For this exercise, please find the lines in the entries that include the word "also" and copy them.

══ Given data

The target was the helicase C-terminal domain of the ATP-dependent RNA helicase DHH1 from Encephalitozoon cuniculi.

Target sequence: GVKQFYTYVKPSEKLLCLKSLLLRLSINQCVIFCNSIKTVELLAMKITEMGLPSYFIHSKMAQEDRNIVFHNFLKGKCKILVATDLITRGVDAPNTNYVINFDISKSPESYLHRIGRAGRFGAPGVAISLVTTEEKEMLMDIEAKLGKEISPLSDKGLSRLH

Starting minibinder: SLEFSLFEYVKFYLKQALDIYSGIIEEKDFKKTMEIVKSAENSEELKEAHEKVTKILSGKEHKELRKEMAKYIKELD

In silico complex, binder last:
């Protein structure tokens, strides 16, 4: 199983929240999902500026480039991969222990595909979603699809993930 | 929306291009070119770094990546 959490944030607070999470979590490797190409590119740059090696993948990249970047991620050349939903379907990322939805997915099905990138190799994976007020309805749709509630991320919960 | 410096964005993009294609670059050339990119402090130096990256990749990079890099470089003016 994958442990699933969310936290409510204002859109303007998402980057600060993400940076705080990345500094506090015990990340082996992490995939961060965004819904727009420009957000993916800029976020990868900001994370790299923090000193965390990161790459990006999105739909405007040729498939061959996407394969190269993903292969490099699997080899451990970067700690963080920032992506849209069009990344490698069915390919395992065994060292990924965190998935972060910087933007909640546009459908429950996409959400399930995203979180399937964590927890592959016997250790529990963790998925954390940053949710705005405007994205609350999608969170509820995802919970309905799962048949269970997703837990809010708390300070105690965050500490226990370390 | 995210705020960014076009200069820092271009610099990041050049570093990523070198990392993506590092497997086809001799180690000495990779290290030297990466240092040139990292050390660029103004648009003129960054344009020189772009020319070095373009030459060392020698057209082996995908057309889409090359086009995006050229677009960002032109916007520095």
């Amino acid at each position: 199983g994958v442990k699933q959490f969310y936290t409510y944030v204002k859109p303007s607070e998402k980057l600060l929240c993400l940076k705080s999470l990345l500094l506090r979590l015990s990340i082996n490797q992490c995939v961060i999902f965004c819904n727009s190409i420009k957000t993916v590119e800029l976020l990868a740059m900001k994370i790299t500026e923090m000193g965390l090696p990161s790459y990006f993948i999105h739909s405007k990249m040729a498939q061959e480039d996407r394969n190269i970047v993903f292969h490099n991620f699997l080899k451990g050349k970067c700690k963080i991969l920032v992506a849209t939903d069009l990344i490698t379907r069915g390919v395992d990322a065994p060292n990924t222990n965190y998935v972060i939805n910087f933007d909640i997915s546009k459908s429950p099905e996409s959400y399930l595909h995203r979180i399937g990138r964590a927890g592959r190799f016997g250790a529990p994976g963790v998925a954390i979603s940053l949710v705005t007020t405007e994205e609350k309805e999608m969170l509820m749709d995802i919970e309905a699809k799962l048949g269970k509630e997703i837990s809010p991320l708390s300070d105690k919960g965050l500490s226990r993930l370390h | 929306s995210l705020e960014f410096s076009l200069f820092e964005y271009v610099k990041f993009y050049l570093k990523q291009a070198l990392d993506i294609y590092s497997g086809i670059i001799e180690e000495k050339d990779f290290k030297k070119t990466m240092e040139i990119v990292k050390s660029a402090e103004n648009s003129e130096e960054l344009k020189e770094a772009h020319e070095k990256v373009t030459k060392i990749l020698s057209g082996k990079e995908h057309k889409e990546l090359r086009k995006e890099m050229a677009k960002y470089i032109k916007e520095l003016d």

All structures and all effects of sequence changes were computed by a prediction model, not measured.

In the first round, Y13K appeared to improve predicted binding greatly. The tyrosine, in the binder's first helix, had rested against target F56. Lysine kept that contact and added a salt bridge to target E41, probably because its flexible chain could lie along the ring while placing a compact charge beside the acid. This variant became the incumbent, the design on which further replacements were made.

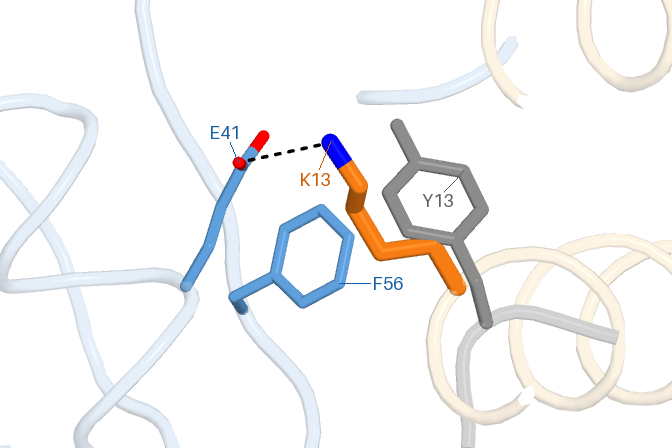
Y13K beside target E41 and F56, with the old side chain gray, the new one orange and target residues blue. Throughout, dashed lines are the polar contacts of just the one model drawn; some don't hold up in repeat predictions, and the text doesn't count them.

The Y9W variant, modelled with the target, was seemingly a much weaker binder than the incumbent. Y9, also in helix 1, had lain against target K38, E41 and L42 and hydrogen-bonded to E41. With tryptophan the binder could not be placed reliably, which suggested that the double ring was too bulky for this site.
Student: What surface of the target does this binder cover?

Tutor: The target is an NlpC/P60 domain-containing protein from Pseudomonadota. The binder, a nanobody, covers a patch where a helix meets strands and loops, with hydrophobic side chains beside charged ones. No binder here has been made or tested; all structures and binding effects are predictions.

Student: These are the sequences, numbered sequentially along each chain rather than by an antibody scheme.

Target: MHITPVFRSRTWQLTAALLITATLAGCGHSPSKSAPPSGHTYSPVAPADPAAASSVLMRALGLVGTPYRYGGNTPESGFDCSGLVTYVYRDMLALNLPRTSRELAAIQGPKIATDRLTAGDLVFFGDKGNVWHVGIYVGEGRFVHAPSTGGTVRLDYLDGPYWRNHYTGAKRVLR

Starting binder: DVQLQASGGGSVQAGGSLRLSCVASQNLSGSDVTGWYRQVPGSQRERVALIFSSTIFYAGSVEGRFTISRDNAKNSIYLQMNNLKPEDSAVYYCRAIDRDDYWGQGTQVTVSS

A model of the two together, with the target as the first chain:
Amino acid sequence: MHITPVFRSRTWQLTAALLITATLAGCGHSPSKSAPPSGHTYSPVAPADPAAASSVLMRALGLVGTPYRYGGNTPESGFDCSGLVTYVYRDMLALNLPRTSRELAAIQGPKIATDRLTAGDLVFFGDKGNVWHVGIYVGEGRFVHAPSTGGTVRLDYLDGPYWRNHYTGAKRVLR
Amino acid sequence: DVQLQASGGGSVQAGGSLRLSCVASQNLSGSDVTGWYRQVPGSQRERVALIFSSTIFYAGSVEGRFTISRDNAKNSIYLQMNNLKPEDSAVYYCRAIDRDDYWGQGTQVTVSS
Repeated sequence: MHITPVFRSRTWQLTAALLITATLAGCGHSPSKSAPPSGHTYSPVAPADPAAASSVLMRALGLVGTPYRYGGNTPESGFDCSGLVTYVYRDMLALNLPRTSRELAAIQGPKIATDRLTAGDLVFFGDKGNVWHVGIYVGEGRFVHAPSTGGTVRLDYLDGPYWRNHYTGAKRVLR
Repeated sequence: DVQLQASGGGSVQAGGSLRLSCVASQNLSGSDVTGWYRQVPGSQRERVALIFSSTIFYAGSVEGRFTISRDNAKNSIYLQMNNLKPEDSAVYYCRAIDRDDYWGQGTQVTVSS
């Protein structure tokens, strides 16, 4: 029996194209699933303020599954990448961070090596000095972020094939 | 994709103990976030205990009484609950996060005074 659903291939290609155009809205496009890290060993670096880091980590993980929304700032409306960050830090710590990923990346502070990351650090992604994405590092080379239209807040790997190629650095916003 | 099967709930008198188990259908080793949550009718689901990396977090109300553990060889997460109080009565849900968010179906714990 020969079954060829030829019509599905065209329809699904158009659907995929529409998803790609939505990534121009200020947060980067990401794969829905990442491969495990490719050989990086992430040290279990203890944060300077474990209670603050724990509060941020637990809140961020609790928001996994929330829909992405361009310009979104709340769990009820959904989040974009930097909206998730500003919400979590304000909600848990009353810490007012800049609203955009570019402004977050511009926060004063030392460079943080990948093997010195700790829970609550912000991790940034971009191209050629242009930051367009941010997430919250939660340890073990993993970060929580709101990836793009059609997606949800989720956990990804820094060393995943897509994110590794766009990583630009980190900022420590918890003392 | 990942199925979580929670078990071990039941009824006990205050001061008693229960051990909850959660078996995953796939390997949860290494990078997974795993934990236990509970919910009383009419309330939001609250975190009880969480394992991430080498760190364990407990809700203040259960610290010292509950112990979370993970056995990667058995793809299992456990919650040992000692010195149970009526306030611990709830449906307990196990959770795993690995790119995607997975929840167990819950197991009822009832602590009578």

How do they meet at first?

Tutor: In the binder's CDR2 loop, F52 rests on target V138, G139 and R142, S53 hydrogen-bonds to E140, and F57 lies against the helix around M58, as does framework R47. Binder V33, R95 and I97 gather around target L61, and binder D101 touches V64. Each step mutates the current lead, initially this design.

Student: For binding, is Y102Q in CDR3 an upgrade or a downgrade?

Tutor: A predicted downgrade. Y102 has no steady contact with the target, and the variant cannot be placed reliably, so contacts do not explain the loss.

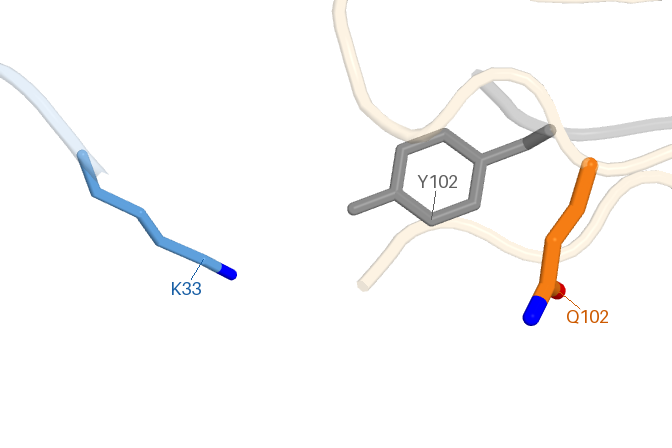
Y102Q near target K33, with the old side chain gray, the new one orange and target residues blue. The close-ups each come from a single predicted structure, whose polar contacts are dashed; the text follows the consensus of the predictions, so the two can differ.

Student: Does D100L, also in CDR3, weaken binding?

════

— Result —
The Y9W variant, modelled with the target, was seemingly a much weaker binder than the incumbent. Y9, also in helix 1, had lain against target K38, E41 and L42 and hydrogen-bonded to E41. With tryptophan the binder could not be placed reliably, which suggested that the double ring was too bulky for this site.
Student: Does D100L, also in CDR3, weaken binding?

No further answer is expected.